このヤギAIは、「AND演算(両方が1のときだけ1になる計算)」をちゃんと学習できました。
規模はとても小さいですが、間違いなく「学習するAI」がゲームの中で動いたのです。
なぜわざわざヤギでAIを作ったのか
「面白いけど、何の役に立つの?」と思うかもしれません。実はここに、この研究の一番大事なメッセージがあります。
デ・ウィンター氏が書いた論文のタイトルは、ずばり「もしLLMが人間のような特性を持つなら、『エイジ オブ エンパイアII』もそうだ」です。LLMとは、ChatGPTのような文章を書けるAIのことです。
彼が問題にしているのは、AIを安易に「人間っぽい」と語ってしまう風潮です。
論文では、2024年半ばから2026年半ばに出た315本のAI論文を調べました。すると、そのうち57%が「AIは人間のような特性を持っている」と最初から決めつけて議論を始めていたといいます。
「人間っぽさ」は中身ではなく見た目で決まる
彼の主張はシンプルです。
同じ計算でも、チャット画面に文字で出てくると「人間みたい」と感じます。でも、その答えをゲーム内のヤギの動きで見せられたら、誰も「ヤギに心がある」とは思いません。
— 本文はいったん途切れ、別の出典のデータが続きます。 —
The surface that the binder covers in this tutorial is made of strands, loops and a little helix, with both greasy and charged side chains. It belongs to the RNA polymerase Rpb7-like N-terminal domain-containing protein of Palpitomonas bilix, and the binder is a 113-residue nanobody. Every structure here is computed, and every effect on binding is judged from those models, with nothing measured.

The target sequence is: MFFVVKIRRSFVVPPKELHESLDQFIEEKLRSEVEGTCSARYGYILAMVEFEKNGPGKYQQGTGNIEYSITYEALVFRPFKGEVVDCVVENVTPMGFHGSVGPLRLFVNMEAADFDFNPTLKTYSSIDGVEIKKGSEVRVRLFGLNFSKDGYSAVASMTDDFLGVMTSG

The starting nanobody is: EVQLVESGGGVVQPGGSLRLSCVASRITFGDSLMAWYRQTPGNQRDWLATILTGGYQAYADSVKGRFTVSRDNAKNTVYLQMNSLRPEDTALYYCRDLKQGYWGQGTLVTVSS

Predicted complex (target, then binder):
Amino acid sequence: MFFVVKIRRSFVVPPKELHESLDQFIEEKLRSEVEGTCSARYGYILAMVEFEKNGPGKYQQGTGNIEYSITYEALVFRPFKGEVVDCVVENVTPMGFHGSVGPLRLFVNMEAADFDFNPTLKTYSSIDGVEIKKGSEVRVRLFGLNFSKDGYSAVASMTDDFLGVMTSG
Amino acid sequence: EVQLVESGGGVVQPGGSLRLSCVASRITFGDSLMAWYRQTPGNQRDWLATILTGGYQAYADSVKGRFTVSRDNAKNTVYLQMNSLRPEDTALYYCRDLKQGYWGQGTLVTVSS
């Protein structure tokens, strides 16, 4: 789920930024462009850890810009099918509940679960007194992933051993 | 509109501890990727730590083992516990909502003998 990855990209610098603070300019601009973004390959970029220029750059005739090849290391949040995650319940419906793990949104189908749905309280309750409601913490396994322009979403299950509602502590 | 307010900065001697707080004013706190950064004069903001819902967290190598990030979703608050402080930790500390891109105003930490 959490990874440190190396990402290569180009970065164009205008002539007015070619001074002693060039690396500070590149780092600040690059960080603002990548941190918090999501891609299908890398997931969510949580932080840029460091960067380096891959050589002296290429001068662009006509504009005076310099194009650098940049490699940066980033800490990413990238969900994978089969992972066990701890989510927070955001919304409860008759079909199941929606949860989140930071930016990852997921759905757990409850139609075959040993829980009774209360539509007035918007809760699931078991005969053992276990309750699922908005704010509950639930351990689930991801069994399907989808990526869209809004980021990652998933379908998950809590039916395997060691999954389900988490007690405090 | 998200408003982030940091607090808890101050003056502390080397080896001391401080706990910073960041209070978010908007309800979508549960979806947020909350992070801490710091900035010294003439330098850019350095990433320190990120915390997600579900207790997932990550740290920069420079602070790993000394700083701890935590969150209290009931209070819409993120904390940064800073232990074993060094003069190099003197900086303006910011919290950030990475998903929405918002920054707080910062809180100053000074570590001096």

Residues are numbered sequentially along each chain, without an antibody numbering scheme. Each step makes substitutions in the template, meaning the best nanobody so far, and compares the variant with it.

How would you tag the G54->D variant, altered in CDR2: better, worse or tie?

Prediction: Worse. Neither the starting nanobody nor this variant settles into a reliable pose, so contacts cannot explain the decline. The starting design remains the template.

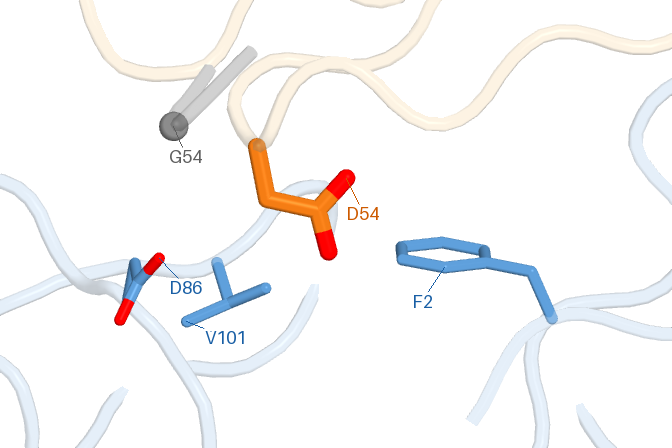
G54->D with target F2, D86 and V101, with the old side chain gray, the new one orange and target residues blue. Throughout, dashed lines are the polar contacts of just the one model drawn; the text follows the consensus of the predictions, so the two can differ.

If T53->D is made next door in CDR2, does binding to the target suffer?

つまり「人間っぽさ」は、AIの中身ではなく、見せ方(プレゼンテーション)で決まっているというわけです。
だからこそ彼は、「自然な言葉で訓練されたからといって、AIが人間のように振る舞うと決めつけるのはやめよう」と訴えています。AIの能力は、思い込みではなく実際の動きで測るべきだ、という主張です。
ゲームの中に計算機を作る文化
実は「ゲームの中に計算機を作る」試みは、今回が初めてではありません。世界中の技術好きが挑戦してきた、ひとつの文化なのです。
代表例をいくつか挙げてみましょう。
- マインクラフト:「レッドストーン」という仕組みで論理回路を作れます。CPU・メモリ・画面表示まで作られ、ゲーム『テトリス』が動いた例もあります
- テラリア:ゲーム内の配線機能を使って、32ビットの本格的なCPU(RISC-V)が作られました
- エイジ オブ エンパイアII:今回のヤギによるニューラルネットワーク
これらに共通するのは、「十分に自由なゲームは、理論上どんな計算でもできる」という事実です。専門用語では「チューリング完全」と呼びます。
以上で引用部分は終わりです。